Prague - „Bad luck, he has no mandate" was a slogan of Otakar van Gemund who came to express his concerns over the Czech President obstructing the Lisbon Treaty ratification to the Prague Castle on Tuesday.

Van Gemund, of Czech-Dutch origin, has been living in the country since 1989 and together with other Lisbon Treaty supporters decided to stage a protest against what they call the "president's unconstitutional behavior".

"According to the constitution that he is hollowing out in full view of the electorate, Klaus has no mandate to change laws and international agreements already passed by Parliament," says Van Gemund to explain why they staged the protest under the slogan "He has no mandate". 

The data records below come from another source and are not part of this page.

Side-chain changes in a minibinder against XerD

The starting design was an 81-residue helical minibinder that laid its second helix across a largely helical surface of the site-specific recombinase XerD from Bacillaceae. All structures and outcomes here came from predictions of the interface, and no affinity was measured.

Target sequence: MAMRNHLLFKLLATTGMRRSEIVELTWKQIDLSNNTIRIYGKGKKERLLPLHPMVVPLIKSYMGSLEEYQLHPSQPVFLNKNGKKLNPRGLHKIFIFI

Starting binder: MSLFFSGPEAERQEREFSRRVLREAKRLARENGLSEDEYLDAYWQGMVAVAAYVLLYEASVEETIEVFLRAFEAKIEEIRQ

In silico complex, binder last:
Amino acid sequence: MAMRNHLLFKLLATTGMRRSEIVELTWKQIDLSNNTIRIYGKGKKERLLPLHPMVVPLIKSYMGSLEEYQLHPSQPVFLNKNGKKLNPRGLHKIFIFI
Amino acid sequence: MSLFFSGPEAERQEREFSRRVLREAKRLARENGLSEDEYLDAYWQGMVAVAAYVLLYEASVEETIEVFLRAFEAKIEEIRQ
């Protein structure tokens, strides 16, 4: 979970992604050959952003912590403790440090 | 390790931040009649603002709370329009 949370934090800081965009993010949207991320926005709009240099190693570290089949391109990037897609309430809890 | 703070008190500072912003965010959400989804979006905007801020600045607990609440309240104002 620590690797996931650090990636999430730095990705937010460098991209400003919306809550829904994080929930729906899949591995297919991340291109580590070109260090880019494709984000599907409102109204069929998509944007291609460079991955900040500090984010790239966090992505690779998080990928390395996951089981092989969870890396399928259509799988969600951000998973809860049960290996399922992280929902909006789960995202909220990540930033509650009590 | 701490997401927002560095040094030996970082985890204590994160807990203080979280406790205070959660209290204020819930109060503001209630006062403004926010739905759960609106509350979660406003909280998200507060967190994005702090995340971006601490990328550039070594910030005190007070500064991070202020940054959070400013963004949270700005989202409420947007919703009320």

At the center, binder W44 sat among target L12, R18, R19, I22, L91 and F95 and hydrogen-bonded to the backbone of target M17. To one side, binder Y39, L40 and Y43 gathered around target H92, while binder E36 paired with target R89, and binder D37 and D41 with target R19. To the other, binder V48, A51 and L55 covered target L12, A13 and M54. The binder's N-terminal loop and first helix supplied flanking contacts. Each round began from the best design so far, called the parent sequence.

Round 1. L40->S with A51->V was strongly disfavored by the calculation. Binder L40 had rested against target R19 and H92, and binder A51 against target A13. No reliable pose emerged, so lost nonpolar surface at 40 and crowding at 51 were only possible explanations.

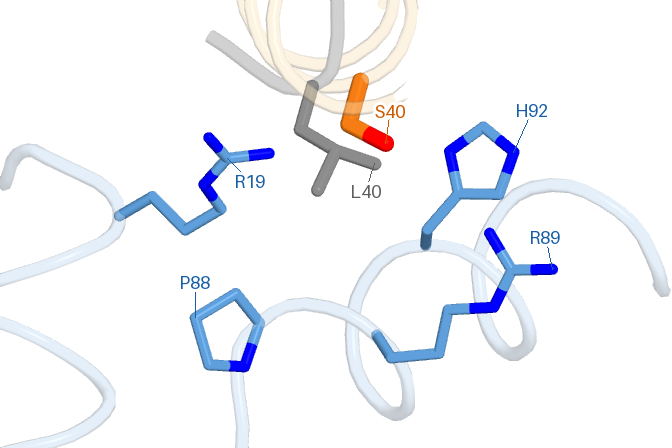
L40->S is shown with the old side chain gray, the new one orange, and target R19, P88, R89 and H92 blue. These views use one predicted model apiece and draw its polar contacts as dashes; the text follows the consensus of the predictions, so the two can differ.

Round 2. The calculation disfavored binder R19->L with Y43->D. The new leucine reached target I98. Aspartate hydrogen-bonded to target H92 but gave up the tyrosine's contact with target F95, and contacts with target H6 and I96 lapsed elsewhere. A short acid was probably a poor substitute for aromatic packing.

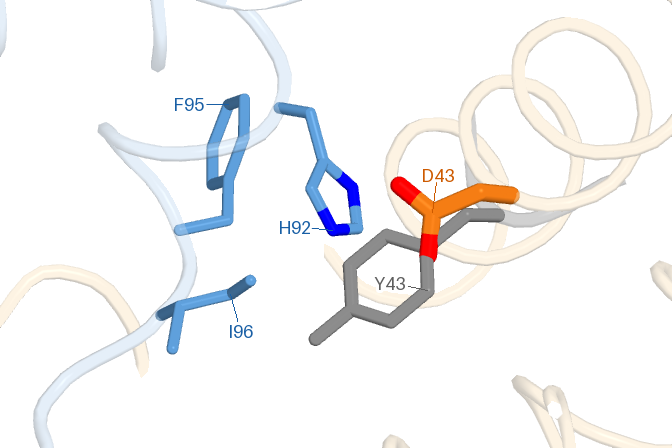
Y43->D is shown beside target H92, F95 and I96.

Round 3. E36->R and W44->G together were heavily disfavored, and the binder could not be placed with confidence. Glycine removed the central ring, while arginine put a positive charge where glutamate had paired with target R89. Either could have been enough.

But it did not take long for the police to intervene with the crowd who planned to stop the president from entering his office. The protesters were then taken to the Prague Castle police station. They were released 45 minutes later without charges.

The Tuesday protesters are not the only ones who deem Klaus's behavior unconstitutional. A number of Czech lawmakers as well as lawyers believe that Klaus's demand that an exception be made to the Charter of Fundamental Rights is both unwarranted and meaningless.

"Klaus obviously exceeds his competences," Jiří Přibáň who specialises in European law at Cardiff University told Czech public service radio on Wednesday.

"The Czech Republic is first of all a parliamentary republic and the president should follow the decisions made by the parliament."

Now all smiles but if he doesn't sign? Jose Manuel Barroso and Jan Fischer after meeting in Brussels
Now all smiles but if he doesn't sign? Jose Manuel Barroso and Jan Fischer after meeting in Brussels | Foto: Reuters

Barroso raises pressure

Meanwhile, Brussels has stepped up pressure on the Czech Republic. European Commission President Jose Manuel Barroso said he hoped "no artificial obstacles" are being raised this time.

"We expect the Czech Republic to honour the commitment it has taken," Barroso said after meeting Czech prime minister Jan Fischer in Brussels.

"It is not in the interest of anyone, least of all in the interest of the Czech Republic, to delay matters further".

The Czech Constitutional Court is expected to hold a session over the complaint filed by a group of euroskeptic senators on October 27.